所谓昭穆制度,若指墓葬,便如《周礼·春官·冢人》所云:“先王之葬居中,以昭穆为左右。”郑玄注:“先王之造茔也,昭居左,穆居右,夹处东西。”若指宗庙,便如《礼记·王制》所言:“天子七庙,三昭三穆,与太祖之庙而七;诸侯五庙,二昭二穆,与太祖之庙而五;大夫三庙,一昭一穆,与太祖之庙而三。”若指合祭祖先之神位,便如《公羊传》文公二年何休注所说:“太祖东向,昭南向,穆北向,其余孙从王父,父曰昭,子曰穆。”或如《汉书·韦玄成传》所说:“袷祭者,毁庙与未毁庙之主皆合食于太祖,父为昭,子为穆,孙复为昭,古之正礼也。”若指祭祀时族人的排列位置,便如《礼记·祭统》所云:“夫祭有昭穆 ,昭穆者,所以别父子远近, 长幼亲疏之序而无乱也。是故有事于太庙,则群昭群穆咸在而不失其伦。”又云:“凡赐爵,昭为一,穆为一;昭与昭齿,穆与穆齿。凡群有司皆以齿,此之谓长幼有序。
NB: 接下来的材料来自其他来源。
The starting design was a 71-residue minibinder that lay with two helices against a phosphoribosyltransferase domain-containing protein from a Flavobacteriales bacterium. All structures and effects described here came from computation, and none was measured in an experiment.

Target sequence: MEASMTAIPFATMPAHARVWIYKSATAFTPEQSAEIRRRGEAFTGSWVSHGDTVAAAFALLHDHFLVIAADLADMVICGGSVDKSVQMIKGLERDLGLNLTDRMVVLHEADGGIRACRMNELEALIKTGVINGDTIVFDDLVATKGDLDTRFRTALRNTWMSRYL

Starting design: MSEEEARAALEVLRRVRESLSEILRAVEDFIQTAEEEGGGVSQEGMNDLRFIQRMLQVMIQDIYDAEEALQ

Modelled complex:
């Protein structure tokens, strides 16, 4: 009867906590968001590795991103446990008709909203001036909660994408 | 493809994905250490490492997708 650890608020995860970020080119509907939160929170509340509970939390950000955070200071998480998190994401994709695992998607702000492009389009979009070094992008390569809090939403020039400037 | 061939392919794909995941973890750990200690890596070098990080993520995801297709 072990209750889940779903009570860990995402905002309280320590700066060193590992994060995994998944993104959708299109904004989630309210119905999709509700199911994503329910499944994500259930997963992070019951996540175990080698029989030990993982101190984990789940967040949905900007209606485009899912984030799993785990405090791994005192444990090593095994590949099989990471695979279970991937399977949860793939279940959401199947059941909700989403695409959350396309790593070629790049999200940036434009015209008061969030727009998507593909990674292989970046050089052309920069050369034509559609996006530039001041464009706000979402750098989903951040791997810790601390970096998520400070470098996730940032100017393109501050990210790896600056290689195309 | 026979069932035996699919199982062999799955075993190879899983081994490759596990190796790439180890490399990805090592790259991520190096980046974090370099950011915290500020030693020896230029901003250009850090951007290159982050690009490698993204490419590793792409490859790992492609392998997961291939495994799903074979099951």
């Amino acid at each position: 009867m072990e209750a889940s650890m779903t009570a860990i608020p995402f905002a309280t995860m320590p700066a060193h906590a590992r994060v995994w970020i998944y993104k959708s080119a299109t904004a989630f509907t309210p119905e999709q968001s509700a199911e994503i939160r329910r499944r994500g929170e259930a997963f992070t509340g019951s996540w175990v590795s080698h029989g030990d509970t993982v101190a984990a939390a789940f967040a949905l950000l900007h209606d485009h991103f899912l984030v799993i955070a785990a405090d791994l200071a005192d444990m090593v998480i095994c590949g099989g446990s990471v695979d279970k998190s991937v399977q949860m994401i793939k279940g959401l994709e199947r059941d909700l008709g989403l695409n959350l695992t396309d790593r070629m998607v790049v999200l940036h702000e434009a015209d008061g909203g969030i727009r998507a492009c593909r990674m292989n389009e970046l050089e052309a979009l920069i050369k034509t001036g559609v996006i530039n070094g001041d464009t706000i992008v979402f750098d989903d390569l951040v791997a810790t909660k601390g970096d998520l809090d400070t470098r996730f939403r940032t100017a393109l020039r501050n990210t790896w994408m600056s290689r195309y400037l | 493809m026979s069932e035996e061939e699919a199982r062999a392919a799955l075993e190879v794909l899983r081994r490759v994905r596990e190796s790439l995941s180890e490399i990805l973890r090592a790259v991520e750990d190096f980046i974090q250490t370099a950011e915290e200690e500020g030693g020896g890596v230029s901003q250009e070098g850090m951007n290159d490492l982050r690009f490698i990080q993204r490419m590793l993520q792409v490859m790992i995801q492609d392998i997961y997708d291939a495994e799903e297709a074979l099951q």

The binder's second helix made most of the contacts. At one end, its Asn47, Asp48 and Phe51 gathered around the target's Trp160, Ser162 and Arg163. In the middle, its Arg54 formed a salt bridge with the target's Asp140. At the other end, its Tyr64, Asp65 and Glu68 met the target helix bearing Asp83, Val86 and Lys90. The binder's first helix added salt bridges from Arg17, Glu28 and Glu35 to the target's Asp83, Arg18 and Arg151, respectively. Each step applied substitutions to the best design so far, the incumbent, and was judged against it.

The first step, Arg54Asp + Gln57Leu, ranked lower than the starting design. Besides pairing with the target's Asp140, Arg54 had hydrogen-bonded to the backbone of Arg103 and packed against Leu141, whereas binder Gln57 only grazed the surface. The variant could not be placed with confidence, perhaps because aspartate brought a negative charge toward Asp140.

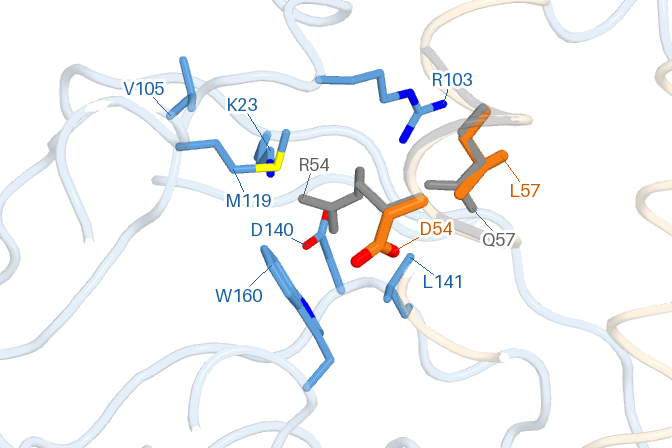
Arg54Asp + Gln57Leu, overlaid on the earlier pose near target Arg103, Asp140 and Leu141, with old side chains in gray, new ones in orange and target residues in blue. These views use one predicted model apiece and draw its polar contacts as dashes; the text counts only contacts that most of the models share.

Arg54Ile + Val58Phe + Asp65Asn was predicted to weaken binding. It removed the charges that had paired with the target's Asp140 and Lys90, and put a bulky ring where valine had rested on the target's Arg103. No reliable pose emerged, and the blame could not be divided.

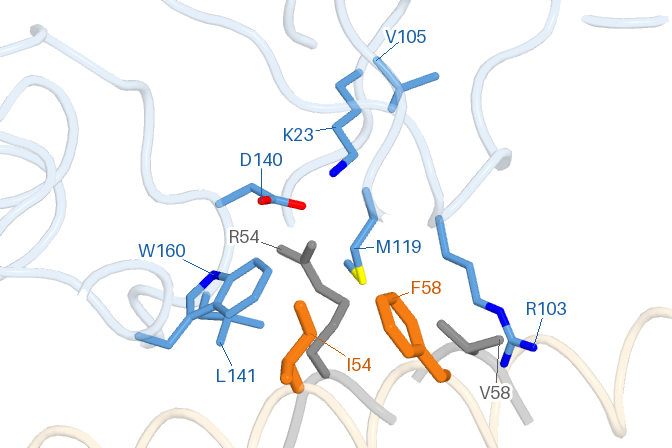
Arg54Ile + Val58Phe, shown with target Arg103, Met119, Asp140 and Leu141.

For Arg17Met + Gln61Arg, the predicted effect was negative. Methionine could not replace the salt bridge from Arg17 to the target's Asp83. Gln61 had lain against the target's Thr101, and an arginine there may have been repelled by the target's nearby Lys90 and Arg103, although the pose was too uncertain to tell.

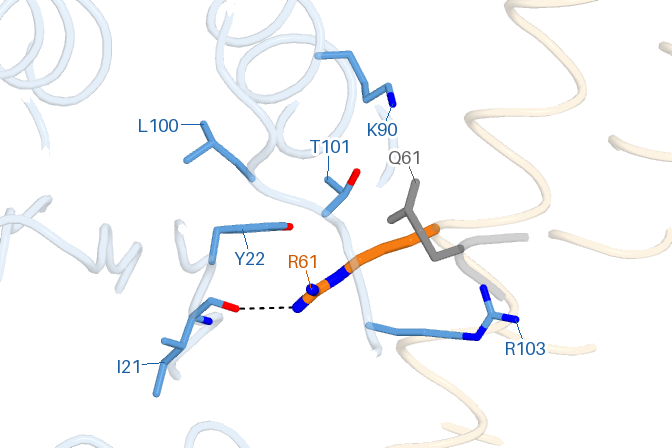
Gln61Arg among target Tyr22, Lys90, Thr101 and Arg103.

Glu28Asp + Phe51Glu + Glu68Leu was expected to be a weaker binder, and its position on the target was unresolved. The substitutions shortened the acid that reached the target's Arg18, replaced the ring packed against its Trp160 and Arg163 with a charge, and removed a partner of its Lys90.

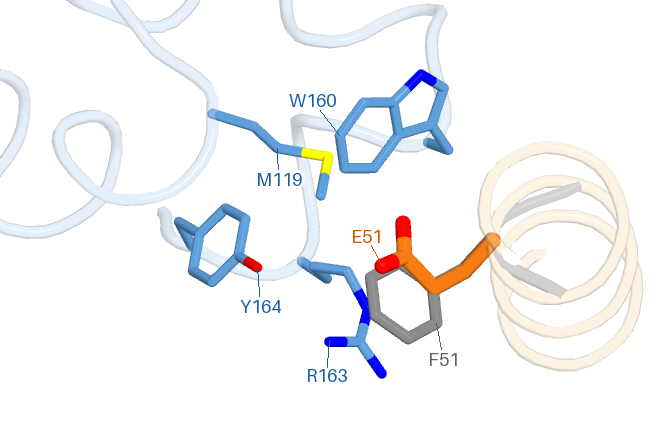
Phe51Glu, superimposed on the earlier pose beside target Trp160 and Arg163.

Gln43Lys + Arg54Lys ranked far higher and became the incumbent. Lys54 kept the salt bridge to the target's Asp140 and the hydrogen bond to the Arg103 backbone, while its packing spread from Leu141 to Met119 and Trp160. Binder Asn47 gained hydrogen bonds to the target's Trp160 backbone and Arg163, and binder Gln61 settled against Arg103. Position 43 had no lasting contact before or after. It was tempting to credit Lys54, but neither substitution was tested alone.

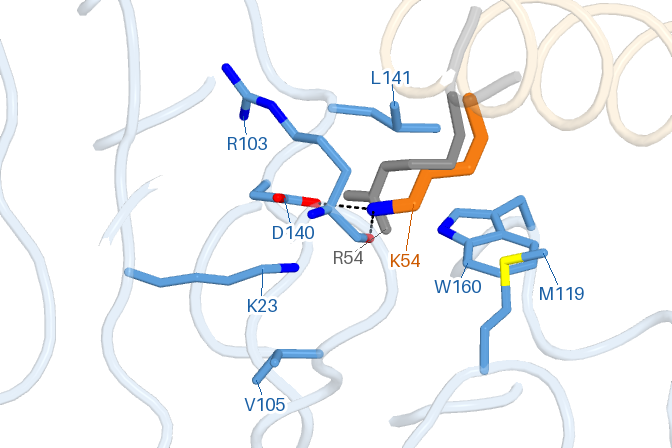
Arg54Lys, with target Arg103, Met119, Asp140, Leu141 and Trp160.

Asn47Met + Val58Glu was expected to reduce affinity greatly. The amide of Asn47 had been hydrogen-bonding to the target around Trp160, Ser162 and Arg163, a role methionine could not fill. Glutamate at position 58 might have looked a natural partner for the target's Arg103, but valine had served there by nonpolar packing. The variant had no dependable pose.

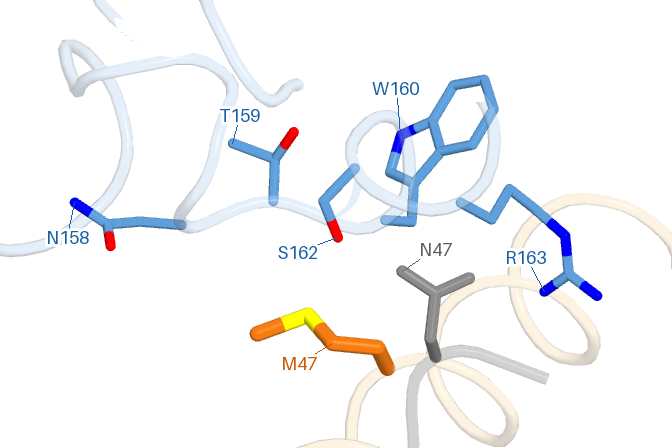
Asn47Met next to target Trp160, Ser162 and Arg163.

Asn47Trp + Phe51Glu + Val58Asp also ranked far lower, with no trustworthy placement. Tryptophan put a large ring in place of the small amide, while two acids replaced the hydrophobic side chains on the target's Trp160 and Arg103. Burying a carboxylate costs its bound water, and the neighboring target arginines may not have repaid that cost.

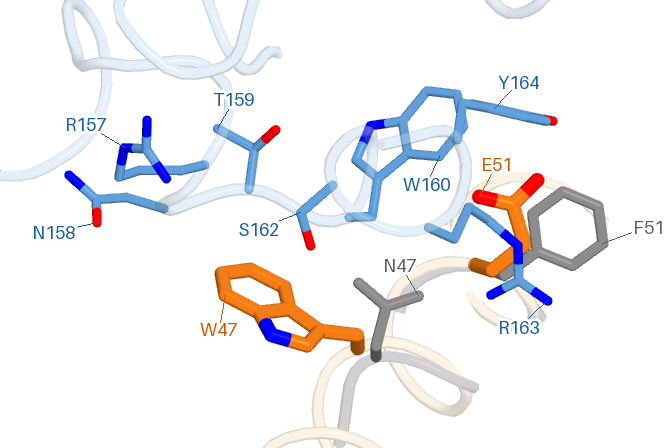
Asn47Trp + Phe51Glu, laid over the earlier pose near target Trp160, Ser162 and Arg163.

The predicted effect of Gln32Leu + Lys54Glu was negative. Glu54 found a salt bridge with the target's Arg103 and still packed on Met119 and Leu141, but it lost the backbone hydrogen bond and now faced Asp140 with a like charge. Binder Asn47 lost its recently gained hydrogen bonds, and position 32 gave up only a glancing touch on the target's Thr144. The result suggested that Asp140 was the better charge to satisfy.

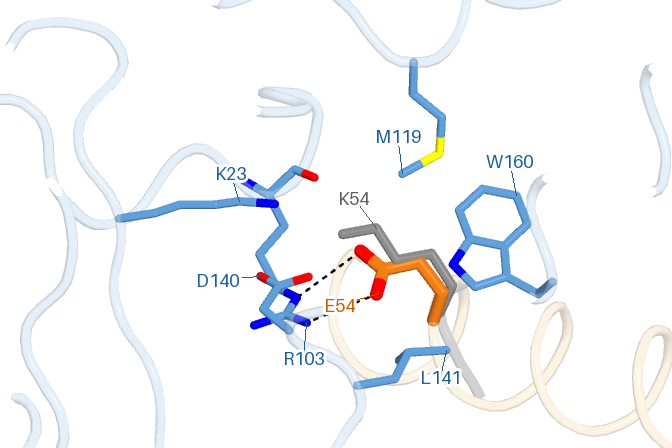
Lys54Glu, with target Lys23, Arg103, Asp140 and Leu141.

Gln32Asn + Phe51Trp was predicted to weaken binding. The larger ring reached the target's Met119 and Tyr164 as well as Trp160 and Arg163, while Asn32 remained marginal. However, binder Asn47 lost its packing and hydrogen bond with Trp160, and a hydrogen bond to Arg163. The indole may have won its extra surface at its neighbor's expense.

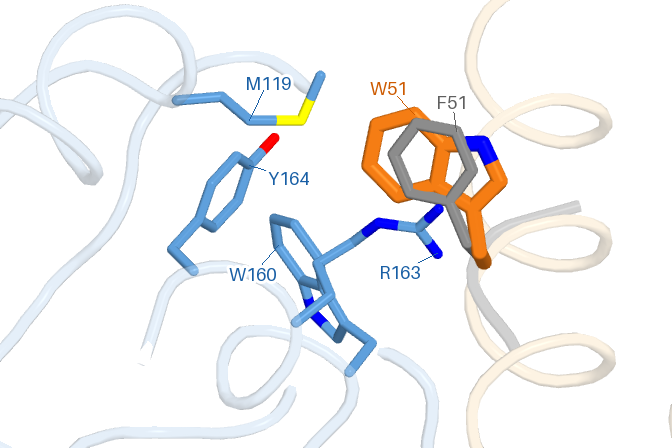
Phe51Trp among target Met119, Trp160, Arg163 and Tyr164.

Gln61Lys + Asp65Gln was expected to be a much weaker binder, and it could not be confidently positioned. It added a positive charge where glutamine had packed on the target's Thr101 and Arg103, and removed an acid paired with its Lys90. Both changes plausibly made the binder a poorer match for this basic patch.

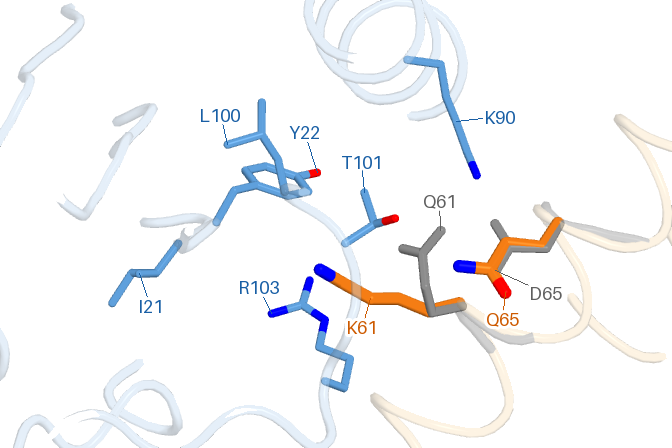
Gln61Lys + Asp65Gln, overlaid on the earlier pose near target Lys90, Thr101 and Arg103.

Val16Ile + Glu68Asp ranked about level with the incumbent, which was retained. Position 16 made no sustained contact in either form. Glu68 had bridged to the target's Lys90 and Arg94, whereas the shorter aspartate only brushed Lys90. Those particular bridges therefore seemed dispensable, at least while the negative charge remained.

”要之,所谓昭穆制度,系指古人祖先墓葬的次序、神位在宗庙中的班次和祭祀中族人位置的排列均须分为“父昭子穆”两列,父子异辈异行,祖孙异辈却又同行。

关于宗法制度的理论,明确见于载籍的,为《礼记·丧服小记》和《大传》中所记的几条,兹录《大传》所载如下:

别子为祖,继别为宗,继祢者为小宗。有百世不迁之宗,有五世则迁之宗。百世不迁者,别子之后也;宗其继别子之所自出者,百世不迁者也,宗其继高祖者,五世则迁者也。这段话和《仪礼》、《礼记》两书中一些类似的话,构成了两千年来礼家宗法理论的中心,其主要内容讲的是大宗小宗间的关系及其他片断情况。对于《礼记》所述的有关宗法古义,由来说者歧舌纷纭,迄无的诂。清初经学家毛奇龄早有怀疑,他在《皇清经解续编·大小宗通绎》中说:

夫天子宗法已不可考矣,只诸侯公子略见于《丧服小记》及《大传》二篇,而说又不详。且即以其说遍核之他经及春秋时宗姓氏族诸所记,又并无一验,此固三代以前不传之制。封建既废,原可弃置勿复道者,顾后儒纷纷,无所折衷,即郑注孔疏,亦大率周章无理,而赵宋以还,立说备多,则倍不可信。毛氏的见解,未必科学。然而他毕竟以敏锐的眼光和从原始史料记载的实际出发,对《礼记》所记的宗法理论提出了怀疑,尤其指出由于后儒的大加铺张,因而“倍不可信”,这是难能可贵的。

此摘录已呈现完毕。